New Zealand educational psychology academic

Judith Margaret Parr (née Grant) is a New Zealand educational psychology academic. She is a full professor at the University of Auckland.

==Academic career==

After a secondary education at Matamata College (where her father was a teacher) and an undergraduate at the University of Auckland, Parr did a 1989 PhD at Australian National University titled "Revision in writing: cognitive and linguistic aspects". She then returned to Auckland and became a full professor in 2011.
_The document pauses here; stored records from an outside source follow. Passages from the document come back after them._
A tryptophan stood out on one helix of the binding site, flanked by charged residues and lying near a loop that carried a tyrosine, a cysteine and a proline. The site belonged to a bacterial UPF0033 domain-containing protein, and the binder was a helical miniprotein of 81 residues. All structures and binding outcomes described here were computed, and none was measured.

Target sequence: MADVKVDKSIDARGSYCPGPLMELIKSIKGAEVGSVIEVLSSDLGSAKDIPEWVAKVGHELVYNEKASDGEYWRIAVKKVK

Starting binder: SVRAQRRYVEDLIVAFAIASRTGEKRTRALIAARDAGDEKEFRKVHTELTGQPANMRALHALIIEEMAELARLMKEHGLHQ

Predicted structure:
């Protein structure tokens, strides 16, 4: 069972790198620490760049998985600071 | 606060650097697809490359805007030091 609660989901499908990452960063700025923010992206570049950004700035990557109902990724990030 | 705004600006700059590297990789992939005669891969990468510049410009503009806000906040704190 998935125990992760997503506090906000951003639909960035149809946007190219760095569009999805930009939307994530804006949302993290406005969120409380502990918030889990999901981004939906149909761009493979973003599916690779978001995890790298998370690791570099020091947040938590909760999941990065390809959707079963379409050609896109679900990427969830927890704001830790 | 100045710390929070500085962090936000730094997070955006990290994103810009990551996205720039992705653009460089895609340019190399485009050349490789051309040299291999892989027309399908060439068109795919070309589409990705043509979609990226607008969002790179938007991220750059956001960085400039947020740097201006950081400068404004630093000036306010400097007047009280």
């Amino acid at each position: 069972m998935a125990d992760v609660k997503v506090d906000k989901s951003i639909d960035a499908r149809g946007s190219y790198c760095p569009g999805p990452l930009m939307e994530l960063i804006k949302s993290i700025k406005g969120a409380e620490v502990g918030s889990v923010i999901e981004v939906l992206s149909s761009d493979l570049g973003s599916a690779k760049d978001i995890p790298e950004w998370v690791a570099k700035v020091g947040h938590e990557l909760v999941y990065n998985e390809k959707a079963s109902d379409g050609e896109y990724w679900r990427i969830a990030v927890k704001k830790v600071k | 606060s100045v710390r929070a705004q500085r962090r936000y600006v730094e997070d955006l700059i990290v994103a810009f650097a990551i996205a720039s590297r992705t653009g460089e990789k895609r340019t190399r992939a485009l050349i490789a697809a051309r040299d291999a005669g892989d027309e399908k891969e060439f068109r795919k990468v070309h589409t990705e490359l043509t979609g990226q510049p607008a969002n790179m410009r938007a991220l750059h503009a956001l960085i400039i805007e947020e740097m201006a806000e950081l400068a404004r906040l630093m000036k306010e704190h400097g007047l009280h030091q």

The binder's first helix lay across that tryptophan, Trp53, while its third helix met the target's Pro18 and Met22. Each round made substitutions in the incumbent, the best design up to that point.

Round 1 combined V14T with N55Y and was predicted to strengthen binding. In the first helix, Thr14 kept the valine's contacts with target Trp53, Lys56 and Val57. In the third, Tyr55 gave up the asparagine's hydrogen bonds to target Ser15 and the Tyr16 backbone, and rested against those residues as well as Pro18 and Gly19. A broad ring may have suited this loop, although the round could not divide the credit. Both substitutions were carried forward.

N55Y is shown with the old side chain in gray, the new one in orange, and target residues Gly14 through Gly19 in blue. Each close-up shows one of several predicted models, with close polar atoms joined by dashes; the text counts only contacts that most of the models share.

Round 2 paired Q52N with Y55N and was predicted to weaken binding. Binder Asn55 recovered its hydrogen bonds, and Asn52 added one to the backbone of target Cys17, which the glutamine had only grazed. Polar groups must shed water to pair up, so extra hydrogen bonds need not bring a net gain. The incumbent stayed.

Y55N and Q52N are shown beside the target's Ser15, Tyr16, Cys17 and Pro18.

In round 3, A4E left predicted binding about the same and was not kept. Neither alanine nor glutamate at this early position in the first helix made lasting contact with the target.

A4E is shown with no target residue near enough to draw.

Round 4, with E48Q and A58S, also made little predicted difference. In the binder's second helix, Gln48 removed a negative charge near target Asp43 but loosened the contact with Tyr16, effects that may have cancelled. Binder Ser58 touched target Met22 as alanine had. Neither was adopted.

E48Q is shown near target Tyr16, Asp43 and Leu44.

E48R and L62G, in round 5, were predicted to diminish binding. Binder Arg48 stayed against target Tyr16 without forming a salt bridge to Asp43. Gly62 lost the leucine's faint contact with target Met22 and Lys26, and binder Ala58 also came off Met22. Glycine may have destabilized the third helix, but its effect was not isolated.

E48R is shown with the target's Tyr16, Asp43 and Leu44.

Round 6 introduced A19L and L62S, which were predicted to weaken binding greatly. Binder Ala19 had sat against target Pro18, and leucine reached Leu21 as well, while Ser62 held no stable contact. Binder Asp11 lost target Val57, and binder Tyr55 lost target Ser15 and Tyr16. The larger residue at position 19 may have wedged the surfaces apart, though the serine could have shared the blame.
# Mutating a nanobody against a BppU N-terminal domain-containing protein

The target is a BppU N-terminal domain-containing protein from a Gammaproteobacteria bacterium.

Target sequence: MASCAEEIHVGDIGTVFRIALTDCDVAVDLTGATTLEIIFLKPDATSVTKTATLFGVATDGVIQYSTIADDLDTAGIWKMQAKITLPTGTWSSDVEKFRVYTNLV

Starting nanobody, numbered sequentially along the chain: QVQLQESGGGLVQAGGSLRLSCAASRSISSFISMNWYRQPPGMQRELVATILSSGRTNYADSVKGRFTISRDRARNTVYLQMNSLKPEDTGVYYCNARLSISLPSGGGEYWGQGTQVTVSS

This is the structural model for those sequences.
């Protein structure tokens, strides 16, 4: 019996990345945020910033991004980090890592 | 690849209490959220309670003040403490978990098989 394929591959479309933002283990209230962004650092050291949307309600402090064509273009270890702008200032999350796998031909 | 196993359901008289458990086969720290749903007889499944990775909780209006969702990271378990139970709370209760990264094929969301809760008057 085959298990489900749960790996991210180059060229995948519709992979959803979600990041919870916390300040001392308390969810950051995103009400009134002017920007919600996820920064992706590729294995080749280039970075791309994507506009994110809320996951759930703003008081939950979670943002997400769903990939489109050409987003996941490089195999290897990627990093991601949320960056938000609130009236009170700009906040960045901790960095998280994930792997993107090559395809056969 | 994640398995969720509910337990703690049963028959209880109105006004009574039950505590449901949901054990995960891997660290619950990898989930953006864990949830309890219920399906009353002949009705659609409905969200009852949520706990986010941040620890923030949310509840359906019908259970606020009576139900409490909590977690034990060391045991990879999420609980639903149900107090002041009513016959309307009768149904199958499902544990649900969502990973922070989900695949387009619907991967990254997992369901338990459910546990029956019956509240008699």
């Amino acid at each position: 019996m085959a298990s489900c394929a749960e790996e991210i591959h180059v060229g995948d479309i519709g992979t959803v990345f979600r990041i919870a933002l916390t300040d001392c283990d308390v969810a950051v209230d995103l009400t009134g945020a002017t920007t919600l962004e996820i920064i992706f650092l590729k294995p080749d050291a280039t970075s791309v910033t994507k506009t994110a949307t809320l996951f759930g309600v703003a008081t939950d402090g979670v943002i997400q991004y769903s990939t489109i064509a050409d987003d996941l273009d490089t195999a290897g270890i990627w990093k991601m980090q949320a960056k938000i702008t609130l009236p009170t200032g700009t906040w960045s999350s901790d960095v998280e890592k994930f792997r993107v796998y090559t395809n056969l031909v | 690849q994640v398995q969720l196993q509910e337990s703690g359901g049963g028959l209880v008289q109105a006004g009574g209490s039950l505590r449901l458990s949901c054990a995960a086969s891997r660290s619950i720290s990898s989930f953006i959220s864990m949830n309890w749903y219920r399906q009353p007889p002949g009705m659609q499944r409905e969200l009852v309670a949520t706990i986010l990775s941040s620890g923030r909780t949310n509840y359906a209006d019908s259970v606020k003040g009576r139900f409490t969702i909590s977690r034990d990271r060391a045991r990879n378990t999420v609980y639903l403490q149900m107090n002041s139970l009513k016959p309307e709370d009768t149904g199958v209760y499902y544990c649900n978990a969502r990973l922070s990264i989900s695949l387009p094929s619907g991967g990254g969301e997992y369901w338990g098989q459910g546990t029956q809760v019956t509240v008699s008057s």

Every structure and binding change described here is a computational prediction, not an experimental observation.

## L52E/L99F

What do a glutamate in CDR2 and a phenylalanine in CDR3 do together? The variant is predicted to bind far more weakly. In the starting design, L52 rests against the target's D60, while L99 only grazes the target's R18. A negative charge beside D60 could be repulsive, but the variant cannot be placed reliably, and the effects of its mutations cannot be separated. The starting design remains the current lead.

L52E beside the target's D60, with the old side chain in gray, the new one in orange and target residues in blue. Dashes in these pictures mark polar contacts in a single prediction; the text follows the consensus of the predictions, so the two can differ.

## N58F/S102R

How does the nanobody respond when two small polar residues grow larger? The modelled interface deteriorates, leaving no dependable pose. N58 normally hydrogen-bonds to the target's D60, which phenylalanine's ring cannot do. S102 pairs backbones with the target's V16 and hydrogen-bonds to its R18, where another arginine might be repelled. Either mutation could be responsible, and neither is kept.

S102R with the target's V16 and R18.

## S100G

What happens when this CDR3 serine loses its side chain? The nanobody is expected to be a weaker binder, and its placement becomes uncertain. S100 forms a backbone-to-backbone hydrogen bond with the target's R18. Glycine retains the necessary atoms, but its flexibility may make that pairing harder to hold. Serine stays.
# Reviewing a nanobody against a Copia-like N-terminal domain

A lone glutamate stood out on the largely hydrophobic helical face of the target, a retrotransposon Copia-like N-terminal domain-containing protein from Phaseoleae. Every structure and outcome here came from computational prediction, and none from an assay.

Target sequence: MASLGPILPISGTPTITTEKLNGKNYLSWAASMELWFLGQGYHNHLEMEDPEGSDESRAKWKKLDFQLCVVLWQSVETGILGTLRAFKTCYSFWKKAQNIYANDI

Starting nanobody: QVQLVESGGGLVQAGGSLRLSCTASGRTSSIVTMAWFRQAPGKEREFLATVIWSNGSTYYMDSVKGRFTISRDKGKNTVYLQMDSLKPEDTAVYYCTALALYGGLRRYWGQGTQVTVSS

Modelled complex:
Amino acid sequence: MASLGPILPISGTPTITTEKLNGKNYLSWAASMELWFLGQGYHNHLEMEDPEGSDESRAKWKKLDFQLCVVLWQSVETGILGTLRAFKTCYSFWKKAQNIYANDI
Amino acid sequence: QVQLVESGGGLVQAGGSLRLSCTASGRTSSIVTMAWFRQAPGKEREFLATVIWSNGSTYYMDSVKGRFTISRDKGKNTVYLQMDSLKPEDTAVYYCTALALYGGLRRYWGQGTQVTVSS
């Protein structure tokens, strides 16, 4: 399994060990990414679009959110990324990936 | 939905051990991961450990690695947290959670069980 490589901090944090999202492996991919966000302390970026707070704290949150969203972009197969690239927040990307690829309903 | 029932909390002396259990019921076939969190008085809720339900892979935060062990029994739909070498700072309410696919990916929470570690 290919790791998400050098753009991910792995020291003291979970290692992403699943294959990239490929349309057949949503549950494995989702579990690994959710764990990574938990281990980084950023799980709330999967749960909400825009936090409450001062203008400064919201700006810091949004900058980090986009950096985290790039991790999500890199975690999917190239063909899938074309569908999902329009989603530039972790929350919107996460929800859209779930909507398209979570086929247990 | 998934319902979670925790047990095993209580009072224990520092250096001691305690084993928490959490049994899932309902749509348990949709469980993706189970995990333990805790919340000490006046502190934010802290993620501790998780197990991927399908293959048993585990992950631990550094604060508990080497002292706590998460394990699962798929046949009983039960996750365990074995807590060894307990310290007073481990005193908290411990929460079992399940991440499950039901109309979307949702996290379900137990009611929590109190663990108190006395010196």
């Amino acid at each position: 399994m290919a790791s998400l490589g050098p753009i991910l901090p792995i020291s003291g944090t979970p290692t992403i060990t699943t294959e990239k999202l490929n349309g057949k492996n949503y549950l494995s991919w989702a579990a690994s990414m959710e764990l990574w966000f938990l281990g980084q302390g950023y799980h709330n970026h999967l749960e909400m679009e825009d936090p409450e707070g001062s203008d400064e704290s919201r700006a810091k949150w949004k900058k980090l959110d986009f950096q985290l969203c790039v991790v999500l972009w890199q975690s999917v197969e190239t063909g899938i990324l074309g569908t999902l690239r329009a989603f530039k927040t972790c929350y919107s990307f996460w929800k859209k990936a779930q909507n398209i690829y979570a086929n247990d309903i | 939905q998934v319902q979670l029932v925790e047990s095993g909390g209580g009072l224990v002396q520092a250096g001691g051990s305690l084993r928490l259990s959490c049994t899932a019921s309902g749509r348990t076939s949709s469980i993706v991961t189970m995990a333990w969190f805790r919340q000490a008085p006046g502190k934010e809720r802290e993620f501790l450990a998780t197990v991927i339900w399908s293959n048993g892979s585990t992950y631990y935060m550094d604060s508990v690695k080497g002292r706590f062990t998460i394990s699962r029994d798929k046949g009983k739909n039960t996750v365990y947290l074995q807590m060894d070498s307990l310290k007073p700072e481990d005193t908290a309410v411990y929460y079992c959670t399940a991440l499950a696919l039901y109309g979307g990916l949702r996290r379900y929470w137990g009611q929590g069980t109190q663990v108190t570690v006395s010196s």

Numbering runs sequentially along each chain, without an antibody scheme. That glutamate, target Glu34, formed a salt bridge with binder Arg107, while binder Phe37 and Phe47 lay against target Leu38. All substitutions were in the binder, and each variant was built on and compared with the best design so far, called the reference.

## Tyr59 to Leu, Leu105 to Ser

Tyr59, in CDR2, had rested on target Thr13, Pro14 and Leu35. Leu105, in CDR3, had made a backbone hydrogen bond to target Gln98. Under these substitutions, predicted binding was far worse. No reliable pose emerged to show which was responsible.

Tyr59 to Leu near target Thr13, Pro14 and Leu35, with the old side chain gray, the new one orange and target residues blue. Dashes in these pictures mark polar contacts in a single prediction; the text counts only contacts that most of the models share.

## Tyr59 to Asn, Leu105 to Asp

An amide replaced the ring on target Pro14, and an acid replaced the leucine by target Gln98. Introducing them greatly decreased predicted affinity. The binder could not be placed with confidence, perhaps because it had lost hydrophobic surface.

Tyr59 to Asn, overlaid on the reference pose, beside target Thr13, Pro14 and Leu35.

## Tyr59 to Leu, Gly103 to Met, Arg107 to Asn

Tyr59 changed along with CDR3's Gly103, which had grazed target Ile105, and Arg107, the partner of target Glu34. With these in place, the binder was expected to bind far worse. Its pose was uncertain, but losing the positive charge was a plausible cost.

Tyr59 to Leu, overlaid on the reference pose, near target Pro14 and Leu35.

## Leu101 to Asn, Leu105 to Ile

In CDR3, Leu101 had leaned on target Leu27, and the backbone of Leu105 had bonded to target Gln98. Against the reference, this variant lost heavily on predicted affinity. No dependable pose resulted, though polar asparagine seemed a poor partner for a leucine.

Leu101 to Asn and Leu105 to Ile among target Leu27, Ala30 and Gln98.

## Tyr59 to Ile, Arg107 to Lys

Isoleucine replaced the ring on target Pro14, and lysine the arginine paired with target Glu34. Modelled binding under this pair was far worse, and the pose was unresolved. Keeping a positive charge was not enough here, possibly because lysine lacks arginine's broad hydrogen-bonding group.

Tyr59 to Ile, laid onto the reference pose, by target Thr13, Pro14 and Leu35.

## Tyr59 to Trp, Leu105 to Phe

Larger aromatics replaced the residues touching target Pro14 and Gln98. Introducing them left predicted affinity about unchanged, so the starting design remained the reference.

Parr's research interests centre on literacy, particularly writing and has led to the publication of many documents for the Ministry of Education.

== Selected works ==
- Griffiths, Carol, and Judy M. Parr. "Language-learning strategies: Theory and perception." ELT journal 55, no. 3 (2001): 247–254.
- Parr, Judy M., and Helen S. Timperley. "Feedback to writing, assessment for teaching and learning and student progress." Assessing writing 15, no. 2 (2010): 68–85.
- Ward, Lorrae, and Judy M. Parr. "Revisiting and reframing use: Implications for the integration of ICT." Computers & Education 54, no. 1 (2010): 113–122.
- Parr, Judy M. "Extending educational computing: A case of extensive teacher development and support." Journal of Research on Computing in Education 31, no. 3 (1999): 280–291.
- Parr, Judy M., and Irene YY Fung. A review of the literature on computer-assisted learning, particularly integrated learning systems, and outcomes with respect to literacy and numeracy. Auckland Uniservices, University of Auckland, 2000.